Exercise instructions » Look through the records below for the line with "Starting minibinder, 66" and the line with "Co-folded model of", then return those lines and all lines between, exactly.

Items from a dataset:
.....
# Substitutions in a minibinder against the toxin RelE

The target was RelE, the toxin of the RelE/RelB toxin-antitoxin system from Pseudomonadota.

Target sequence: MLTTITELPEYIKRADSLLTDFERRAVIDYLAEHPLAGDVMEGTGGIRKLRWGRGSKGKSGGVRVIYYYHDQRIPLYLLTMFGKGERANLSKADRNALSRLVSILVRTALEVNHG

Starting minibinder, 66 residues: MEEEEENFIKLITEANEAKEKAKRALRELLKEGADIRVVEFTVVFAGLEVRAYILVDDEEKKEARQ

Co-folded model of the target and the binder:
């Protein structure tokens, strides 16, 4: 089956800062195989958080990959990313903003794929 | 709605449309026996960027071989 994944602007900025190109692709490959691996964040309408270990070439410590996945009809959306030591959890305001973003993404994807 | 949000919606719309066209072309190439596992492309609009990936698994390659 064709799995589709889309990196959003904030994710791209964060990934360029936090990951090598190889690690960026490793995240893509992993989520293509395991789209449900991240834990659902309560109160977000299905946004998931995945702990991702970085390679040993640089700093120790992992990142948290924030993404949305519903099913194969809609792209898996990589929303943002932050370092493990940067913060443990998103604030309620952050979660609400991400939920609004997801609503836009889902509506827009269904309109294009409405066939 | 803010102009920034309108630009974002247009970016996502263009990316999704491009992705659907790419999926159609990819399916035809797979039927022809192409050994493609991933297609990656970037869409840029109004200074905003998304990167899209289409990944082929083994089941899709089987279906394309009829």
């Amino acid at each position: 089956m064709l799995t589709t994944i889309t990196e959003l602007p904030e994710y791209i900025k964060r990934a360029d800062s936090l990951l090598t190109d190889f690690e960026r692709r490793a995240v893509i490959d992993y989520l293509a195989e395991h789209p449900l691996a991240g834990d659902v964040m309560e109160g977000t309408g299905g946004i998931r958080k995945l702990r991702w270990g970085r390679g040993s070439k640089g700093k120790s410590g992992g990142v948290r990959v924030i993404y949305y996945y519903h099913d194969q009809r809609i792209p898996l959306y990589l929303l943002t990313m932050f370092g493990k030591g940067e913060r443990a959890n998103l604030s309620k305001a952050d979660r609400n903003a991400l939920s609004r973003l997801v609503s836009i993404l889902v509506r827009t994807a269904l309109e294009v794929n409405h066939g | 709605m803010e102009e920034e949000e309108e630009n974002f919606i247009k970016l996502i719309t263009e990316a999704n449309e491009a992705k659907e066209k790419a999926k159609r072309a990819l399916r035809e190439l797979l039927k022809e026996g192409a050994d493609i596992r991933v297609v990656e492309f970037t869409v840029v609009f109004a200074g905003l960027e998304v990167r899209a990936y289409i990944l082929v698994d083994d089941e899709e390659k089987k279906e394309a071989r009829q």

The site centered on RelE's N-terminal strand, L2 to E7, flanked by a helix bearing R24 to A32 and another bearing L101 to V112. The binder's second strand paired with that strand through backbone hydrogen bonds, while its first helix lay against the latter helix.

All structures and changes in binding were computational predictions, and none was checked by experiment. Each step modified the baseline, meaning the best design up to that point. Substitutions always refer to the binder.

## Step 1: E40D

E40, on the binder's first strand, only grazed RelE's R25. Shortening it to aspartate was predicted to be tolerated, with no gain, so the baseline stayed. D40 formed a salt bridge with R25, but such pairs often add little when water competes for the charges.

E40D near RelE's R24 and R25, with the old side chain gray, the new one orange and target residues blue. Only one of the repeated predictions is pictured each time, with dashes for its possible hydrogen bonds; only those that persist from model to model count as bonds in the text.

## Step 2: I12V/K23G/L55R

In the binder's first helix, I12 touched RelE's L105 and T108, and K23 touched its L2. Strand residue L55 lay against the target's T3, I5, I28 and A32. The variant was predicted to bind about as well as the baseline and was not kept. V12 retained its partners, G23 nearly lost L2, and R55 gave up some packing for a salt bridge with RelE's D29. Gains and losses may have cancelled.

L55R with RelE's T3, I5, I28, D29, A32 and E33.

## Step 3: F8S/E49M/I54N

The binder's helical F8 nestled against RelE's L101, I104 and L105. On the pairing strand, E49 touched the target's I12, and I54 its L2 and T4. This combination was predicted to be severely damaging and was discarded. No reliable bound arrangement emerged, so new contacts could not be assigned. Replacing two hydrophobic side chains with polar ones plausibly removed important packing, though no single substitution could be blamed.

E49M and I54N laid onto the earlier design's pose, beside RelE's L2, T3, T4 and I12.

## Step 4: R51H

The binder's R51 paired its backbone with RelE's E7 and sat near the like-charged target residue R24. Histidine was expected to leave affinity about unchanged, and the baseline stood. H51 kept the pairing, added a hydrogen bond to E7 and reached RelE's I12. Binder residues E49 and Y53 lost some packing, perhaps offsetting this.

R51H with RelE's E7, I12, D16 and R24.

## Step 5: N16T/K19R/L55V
.....
Task solution »
Starting minibinder, 66 residues: MEEEEENFIKLITEANEAKEKAKRALRELLKEGADIRVVEFTVVFAGLEVRAYILVDDEEKKEARQ

Co-folded model of the target and the binder:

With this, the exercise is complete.